▸ What is expected
The reply has to be a number alone, equal to how many lines in the entries below hold the string "would".

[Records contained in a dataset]
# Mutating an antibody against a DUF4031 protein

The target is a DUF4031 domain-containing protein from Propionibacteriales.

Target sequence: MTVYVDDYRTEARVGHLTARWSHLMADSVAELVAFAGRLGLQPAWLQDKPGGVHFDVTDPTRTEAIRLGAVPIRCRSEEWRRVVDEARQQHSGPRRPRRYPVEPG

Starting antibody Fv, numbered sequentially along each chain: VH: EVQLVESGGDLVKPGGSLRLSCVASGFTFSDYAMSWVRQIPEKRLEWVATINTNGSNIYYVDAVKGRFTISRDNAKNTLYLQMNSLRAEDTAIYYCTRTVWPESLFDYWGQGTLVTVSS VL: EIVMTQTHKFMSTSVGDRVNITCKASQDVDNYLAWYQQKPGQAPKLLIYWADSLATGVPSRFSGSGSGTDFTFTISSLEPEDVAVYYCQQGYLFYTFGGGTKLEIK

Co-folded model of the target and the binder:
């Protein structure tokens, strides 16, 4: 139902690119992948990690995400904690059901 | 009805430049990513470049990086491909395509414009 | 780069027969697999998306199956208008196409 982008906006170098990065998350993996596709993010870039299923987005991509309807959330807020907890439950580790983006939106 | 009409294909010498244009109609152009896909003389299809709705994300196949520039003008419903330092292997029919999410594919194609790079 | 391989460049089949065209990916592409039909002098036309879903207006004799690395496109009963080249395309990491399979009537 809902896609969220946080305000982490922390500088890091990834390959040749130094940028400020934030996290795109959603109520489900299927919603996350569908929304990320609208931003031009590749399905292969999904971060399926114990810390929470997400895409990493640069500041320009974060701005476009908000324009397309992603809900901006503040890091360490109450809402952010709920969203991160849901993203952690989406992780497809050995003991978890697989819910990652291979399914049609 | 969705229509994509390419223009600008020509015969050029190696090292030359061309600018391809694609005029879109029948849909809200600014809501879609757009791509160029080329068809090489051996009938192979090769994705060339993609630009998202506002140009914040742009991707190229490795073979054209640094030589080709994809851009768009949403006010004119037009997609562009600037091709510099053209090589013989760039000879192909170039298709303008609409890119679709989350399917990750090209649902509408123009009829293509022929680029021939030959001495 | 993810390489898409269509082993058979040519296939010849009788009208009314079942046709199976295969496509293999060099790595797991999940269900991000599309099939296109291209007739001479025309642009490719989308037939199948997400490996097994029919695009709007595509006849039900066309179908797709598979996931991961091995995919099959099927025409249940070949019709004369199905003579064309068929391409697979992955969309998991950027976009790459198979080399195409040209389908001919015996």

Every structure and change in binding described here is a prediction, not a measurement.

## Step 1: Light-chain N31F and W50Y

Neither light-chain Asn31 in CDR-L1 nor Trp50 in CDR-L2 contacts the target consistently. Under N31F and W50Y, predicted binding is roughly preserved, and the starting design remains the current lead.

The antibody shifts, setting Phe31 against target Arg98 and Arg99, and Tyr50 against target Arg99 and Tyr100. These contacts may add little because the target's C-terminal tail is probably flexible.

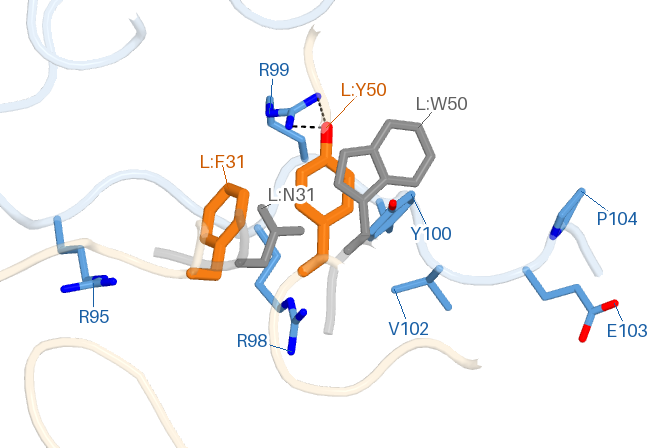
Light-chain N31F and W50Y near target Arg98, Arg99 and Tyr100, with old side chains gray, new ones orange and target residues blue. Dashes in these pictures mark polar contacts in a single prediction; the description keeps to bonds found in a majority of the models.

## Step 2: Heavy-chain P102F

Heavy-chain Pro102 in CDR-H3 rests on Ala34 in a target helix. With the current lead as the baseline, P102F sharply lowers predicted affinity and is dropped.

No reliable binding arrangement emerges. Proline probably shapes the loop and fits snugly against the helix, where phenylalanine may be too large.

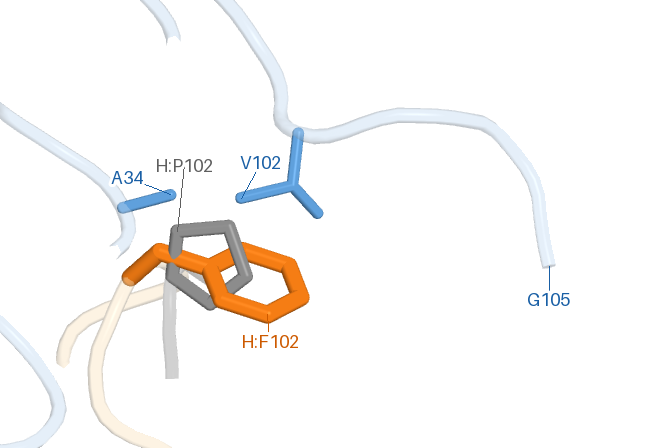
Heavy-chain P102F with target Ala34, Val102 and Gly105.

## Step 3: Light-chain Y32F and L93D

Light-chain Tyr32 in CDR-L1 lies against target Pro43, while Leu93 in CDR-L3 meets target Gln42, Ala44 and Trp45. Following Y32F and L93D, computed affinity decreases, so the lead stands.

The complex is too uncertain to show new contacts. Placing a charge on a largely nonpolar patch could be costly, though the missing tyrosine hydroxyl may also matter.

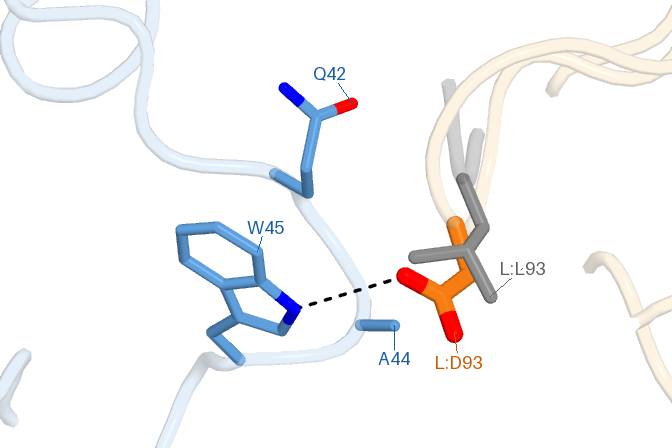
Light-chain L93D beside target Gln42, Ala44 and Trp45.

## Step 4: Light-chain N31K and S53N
--
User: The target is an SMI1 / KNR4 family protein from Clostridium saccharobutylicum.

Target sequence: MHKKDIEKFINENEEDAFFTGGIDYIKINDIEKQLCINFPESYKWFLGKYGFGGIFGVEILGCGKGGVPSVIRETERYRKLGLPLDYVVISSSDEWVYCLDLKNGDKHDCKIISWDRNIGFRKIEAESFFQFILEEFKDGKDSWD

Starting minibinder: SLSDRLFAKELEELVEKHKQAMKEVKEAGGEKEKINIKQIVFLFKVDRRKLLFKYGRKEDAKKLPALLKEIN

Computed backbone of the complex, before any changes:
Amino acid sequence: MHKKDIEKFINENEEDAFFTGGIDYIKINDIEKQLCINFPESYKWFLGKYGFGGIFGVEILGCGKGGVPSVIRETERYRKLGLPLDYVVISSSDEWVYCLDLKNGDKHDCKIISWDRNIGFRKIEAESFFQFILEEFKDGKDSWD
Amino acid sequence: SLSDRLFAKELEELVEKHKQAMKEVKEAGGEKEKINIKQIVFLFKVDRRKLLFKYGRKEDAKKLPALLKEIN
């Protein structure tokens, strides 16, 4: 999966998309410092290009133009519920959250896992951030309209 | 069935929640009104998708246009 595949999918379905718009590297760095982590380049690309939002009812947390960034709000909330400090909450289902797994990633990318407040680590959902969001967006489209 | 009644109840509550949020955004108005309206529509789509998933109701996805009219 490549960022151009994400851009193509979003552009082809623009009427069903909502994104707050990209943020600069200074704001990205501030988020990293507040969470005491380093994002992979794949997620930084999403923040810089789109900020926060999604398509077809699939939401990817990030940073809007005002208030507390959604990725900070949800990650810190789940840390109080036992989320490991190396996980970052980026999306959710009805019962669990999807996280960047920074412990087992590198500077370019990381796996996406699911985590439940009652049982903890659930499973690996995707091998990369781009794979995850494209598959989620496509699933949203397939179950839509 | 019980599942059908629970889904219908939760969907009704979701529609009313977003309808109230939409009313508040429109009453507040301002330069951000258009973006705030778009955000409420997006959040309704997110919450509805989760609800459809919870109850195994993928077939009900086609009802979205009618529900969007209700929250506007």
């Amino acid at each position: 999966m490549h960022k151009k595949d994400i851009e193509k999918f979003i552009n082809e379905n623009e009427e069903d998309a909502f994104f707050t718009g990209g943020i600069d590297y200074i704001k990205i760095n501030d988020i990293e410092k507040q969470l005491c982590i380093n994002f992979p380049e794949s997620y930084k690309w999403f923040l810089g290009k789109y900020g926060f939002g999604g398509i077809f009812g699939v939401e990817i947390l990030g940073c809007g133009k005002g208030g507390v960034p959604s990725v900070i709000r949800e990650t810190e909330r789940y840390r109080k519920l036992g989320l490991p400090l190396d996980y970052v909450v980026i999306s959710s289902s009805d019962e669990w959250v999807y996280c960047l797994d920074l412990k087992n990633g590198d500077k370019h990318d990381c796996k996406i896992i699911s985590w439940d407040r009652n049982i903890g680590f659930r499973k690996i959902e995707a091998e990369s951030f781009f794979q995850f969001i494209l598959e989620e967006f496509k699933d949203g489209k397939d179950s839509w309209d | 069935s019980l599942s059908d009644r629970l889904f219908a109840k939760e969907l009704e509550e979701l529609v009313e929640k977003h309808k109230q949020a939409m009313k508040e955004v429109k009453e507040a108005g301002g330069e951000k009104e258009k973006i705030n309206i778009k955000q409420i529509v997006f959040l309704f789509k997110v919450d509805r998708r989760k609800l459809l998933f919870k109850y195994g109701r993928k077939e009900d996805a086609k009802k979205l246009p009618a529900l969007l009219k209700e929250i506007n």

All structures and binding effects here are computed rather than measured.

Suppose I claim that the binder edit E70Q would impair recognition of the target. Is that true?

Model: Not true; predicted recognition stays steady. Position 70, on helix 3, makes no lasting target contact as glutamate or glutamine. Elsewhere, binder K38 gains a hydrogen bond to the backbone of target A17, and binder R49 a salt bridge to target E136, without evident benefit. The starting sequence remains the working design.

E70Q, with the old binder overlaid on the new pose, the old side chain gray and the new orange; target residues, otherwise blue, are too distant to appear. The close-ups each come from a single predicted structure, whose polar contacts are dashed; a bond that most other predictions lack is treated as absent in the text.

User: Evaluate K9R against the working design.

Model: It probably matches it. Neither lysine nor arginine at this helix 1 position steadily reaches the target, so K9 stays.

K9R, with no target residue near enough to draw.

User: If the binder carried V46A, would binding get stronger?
...
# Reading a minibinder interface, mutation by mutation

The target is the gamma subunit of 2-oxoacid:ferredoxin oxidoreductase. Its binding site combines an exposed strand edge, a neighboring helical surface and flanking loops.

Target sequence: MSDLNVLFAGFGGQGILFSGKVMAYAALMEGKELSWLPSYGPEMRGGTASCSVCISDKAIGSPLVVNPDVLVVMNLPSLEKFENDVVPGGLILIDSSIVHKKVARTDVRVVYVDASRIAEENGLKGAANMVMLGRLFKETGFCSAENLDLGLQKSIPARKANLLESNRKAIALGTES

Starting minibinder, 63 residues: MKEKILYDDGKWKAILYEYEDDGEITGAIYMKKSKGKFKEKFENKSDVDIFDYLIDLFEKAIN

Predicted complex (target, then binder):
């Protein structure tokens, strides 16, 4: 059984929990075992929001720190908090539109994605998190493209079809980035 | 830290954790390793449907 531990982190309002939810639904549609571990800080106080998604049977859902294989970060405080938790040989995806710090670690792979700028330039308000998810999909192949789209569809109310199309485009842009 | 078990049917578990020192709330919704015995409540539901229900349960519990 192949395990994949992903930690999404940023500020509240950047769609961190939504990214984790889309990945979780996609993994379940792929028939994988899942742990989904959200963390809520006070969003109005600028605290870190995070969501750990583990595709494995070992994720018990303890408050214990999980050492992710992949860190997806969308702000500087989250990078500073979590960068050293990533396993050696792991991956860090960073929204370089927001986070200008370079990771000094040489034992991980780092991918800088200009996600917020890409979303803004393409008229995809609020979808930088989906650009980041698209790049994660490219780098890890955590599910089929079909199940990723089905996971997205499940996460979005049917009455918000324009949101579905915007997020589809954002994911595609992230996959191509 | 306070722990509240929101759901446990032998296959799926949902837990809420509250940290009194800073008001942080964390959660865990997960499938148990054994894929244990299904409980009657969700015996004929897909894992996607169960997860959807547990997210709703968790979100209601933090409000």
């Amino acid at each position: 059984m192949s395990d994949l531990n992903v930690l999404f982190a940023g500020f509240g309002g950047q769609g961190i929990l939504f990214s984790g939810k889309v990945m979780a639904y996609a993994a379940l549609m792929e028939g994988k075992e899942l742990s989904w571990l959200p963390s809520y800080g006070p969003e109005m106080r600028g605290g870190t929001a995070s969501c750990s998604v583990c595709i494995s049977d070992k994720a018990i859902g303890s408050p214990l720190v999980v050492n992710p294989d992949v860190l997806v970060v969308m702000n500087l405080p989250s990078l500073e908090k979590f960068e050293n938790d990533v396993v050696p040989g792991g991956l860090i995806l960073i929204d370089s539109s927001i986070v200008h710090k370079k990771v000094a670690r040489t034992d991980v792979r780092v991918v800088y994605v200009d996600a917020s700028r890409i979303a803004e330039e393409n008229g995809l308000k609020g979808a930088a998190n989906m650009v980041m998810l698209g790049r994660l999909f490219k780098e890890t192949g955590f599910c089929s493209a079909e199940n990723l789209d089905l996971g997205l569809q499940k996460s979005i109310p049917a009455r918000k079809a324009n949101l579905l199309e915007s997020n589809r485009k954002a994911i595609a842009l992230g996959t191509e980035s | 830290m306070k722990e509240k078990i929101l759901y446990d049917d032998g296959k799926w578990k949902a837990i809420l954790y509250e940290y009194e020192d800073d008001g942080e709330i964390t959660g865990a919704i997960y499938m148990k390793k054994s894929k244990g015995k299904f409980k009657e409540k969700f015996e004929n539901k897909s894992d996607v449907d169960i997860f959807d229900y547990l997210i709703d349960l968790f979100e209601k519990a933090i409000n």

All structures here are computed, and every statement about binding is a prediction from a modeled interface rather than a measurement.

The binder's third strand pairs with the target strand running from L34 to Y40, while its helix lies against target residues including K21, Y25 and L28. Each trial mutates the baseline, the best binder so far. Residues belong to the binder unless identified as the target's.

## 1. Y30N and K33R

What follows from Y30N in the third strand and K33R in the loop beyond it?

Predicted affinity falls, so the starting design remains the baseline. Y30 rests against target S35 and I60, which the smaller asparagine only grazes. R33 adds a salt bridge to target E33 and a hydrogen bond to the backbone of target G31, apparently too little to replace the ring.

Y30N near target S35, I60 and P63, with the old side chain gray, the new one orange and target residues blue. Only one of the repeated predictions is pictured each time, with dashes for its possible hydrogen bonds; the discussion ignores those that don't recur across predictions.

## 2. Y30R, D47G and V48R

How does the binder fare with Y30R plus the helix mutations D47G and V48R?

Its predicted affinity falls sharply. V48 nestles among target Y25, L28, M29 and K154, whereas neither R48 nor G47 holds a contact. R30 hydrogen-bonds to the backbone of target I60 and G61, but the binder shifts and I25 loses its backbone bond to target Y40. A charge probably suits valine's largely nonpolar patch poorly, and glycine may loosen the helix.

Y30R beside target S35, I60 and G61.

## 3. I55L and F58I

▸ Result of this task
2